• **Dataset excerpts**:
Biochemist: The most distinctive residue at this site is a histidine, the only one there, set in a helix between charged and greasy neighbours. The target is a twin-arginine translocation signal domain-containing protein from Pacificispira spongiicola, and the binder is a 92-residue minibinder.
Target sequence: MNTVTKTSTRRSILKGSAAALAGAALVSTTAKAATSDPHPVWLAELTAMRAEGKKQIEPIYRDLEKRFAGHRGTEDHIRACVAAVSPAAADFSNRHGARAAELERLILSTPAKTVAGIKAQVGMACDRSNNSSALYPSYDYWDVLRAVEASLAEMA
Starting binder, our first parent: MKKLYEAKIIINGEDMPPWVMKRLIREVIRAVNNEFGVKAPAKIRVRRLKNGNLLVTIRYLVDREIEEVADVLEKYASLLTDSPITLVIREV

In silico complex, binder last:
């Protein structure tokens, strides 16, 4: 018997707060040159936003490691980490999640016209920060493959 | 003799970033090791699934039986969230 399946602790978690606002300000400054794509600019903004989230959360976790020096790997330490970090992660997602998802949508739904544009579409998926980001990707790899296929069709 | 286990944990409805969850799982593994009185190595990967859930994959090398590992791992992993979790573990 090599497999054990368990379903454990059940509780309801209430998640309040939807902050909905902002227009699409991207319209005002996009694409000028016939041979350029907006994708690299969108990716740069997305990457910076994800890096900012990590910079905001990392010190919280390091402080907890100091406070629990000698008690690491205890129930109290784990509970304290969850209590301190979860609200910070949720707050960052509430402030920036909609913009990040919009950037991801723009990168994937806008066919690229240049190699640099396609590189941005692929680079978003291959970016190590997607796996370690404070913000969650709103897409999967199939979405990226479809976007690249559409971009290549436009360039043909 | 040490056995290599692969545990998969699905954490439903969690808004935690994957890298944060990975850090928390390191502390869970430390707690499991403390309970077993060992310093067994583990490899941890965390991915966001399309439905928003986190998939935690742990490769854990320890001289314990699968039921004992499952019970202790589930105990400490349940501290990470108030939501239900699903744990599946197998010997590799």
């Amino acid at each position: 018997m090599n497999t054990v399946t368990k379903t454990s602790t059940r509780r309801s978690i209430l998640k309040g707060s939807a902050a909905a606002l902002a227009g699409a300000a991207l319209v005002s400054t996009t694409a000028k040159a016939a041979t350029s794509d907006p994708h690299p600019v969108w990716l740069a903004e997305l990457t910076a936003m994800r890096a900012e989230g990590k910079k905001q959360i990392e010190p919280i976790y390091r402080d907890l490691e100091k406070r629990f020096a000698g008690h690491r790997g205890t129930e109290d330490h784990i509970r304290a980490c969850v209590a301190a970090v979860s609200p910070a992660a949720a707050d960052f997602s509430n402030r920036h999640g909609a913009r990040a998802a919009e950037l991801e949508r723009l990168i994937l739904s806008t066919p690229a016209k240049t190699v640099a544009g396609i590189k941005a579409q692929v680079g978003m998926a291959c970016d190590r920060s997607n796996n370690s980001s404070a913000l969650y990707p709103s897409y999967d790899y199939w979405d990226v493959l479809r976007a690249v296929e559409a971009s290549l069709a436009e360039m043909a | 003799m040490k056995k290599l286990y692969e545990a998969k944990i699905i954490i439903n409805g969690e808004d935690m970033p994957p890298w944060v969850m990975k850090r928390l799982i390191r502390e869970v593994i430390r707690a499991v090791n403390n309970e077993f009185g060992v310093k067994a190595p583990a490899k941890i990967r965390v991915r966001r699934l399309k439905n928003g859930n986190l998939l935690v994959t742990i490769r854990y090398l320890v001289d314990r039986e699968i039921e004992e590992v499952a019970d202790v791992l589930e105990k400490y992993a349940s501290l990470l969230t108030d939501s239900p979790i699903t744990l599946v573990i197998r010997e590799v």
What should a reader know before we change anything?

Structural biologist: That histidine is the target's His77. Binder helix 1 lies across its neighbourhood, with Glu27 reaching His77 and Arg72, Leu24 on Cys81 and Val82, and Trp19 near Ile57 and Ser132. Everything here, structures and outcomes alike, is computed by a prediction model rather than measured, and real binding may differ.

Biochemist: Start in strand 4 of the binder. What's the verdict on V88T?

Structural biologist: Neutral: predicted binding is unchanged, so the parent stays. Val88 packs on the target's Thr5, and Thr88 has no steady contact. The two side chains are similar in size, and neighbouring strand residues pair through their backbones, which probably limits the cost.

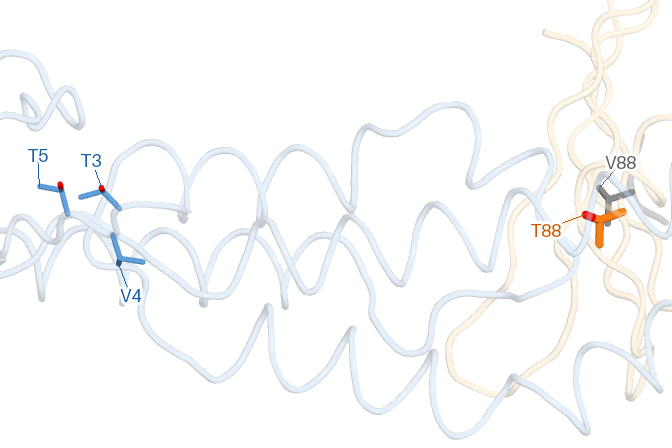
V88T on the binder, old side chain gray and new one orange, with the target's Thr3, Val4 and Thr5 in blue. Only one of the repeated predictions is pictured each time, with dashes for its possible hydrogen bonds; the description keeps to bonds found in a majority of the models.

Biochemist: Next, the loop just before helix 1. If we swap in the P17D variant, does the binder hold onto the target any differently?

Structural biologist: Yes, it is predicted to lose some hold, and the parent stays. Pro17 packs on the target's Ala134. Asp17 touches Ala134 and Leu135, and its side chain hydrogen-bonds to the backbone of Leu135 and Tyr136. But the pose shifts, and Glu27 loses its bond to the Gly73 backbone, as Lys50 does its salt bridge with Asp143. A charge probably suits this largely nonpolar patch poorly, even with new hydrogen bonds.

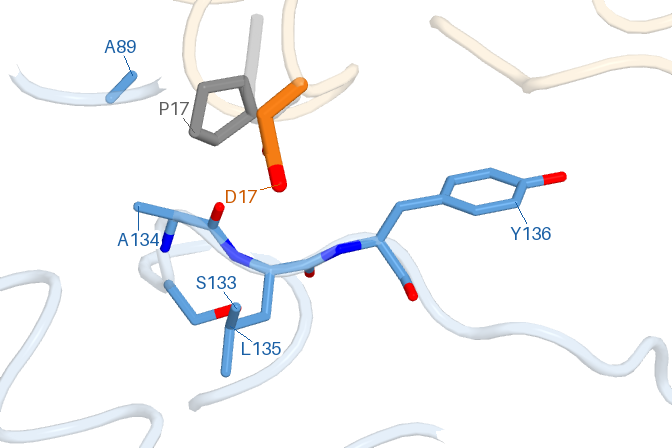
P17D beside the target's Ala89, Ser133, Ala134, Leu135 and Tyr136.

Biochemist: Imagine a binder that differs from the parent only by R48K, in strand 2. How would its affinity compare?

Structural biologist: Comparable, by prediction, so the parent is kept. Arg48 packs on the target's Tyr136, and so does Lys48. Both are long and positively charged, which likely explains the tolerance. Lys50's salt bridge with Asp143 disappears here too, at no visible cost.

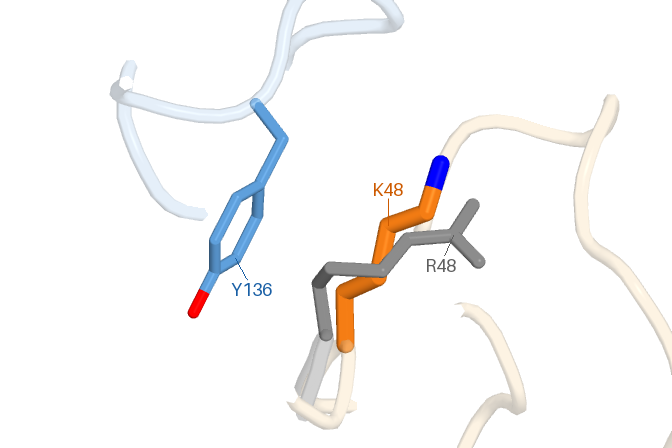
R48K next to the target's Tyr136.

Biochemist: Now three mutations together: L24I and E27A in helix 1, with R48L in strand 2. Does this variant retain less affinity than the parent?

--

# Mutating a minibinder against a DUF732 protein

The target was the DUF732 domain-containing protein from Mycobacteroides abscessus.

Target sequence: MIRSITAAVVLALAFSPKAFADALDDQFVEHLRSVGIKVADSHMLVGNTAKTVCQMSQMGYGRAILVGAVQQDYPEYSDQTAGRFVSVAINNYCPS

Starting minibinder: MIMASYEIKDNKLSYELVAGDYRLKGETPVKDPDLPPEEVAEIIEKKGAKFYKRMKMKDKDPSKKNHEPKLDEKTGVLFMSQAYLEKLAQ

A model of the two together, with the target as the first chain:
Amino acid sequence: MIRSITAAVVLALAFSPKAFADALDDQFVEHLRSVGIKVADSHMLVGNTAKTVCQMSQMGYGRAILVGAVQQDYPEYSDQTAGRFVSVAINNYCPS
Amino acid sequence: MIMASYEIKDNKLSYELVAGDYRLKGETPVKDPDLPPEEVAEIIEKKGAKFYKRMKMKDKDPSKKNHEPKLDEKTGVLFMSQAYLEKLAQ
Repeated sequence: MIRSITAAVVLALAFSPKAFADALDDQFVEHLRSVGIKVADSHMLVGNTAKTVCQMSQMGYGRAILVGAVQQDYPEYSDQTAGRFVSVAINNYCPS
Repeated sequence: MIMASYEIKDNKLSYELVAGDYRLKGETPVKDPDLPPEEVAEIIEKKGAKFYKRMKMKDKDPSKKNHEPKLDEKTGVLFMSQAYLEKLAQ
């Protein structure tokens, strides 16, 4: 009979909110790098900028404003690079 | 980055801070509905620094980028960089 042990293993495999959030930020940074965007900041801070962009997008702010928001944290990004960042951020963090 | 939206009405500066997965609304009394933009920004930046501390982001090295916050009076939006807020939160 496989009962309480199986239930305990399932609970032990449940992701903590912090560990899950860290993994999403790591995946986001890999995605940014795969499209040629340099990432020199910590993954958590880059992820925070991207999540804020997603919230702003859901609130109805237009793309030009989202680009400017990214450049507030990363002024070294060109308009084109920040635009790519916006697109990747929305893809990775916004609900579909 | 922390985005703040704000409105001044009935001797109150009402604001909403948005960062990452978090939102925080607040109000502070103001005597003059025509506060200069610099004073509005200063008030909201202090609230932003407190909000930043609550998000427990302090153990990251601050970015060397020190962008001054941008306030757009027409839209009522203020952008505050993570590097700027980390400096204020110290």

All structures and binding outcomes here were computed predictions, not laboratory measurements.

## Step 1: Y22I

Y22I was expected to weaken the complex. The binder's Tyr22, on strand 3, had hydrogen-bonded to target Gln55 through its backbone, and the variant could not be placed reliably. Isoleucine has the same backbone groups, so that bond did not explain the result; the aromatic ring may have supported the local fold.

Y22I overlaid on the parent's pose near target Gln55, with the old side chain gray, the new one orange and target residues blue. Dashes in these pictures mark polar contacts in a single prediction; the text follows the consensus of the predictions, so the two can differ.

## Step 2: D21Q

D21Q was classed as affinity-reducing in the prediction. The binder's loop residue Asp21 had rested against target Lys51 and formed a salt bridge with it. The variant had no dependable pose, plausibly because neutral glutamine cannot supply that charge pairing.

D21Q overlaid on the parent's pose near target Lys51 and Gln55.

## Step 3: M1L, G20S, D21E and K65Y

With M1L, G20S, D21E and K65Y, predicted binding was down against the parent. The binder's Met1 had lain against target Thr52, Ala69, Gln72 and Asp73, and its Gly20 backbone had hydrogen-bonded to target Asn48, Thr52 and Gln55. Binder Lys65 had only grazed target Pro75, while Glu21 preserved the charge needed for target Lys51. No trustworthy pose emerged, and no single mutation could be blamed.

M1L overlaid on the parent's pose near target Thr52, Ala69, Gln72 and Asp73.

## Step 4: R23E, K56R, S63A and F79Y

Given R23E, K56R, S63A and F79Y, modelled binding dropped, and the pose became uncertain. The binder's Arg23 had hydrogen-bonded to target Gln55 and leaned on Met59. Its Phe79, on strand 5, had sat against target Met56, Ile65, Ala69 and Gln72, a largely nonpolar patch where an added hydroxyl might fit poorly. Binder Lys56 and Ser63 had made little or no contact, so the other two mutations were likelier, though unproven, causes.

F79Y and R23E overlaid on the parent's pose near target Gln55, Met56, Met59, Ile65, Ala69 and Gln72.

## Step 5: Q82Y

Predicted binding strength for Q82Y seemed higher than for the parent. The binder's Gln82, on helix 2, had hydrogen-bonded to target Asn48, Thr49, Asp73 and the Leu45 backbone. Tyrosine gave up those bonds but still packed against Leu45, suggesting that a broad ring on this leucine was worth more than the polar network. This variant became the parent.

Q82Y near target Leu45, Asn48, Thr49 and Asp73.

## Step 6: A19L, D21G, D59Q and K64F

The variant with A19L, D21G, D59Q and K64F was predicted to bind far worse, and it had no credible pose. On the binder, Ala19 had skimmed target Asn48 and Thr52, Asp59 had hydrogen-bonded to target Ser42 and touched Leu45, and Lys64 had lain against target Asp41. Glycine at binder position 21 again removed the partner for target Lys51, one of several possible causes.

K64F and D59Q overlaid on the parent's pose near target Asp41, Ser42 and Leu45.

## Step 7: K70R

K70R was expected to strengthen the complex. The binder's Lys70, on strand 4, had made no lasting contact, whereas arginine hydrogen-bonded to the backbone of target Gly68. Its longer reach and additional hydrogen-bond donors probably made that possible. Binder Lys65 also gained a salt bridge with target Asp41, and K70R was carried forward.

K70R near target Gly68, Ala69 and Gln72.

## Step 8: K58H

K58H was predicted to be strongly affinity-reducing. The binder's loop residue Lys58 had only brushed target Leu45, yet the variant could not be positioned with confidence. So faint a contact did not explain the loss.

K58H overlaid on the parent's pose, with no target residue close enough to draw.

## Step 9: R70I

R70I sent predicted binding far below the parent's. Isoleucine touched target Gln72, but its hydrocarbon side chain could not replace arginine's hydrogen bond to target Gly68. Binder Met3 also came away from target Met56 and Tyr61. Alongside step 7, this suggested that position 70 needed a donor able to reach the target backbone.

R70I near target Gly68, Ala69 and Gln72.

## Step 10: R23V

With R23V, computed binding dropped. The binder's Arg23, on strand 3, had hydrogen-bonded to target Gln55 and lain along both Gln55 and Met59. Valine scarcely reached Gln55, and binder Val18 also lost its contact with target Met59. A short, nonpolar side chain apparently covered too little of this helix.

---

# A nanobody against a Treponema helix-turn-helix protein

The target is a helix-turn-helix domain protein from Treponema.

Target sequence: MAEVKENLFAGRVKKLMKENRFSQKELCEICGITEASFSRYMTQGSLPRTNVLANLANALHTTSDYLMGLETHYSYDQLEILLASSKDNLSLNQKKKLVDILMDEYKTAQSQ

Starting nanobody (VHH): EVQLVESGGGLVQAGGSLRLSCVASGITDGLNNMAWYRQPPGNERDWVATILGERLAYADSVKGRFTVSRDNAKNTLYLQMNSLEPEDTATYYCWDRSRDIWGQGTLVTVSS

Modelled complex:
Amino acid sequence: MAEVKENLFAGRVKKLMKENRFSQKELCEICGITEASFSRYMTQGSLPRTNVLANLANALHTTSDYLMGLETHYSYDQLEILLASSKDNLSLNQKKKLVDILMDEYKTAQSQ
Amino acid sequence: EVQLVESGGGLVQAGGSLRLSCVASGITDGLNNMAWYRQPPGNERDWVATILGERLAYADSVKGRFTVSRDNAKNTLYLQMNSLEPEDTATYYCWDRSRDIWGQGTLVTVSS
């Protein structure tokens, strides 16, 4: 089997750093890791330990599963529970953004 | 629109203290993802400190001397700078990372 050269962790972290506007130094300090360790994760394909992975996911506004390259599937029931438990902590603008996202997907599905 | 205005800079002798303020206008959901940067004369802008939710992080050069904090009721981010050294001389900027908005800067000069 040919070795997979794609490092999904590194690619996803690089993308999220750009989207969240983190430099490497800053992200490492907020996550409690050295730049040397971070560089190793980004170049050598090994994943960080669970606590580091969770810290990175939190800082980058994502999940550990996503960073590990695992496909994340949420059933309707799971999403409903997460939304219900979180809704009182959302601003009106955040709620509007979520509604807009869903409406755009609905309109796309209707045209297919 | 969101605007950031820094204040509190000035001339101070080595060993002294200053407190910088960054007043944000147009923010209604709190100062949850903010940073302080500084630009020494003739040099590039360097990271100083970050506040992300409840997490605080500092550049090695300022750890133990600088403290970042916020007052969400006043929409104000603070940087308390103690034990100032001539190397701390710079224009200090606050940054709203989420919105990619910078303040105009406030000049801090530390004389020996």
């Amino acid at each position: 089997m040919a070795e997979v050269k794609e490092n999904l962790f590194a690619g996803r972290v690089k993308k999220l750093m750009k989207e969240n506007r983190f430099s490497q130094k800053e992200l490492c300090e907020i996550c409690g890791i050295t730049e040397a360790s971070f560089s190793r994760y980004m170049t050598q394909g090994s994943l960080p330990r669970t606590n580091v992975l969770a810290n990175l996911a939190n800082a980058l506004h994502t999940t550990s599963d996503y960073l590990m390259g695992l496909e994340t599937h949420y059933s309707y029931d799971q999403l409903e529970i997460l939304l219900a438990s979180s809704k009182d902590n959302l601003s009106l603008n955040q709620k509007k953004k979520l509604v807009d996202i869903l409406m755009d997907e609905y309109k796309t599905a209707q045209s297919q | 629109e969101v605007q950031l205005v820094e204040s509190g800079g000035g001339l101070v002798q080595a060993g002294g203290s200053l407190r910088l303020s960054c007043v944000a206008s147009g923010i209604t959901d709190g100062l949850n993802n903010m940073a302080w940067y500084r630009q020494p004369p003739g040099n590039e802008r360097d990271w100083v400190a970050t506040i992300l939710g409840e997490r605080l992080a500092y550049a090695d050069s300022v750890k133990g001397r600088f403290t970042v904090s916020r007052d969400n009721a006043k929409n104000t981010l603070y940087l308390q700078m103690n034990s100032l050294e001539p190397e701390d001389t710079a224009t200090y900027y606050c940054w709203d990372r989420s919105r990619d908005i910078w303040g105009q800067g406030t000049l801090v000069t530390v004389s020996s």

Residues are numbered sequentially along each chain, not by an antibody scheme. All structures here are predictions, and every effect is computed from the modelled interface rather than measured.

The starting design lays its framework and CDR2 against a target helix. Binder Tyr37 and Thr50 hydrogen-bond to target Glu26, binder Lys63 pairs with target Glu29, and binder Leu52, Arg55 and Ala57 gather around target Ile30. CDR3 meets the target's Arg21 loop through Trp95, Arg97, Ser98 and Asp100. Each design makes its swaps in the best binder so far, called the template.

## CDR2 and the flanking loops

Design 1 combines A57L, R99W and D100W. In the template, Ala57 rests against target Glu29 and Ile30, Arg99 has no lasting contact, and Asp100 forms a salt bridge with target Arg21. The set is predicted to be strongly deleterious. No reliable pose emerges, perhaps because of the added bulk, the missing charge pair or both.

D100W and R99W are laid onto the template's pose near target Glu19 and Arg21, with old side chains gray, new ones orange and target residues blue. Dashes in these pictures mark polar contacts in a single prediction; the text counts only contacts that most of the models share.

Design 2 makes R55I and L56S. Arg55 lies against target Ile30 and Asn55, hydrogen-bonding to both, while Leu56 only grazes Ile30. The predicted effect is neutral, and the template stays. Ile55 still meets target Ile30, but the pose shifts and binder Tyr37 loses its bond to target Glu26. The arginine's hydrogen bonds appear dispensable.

• **How to complete this task**: Reproduce, word for word and in full, only the lines above that start at the line with "What should a" and run through the line with "Structural biologist: That", both ends included.

• **Expected answer**:
What should a reader know before we change anything?

Structural biologist: That histidine is the target's His77. Binder helix 1 lies across its neighbourhood, with Glu27 reaching His77 and Arg72, Leu24 on Cys81 and Val82, and Trp19 near Ile57 and Ser132. Everything here, structures and outcomes alike, is computed by a prediction model rather than measured, and real binding may differ.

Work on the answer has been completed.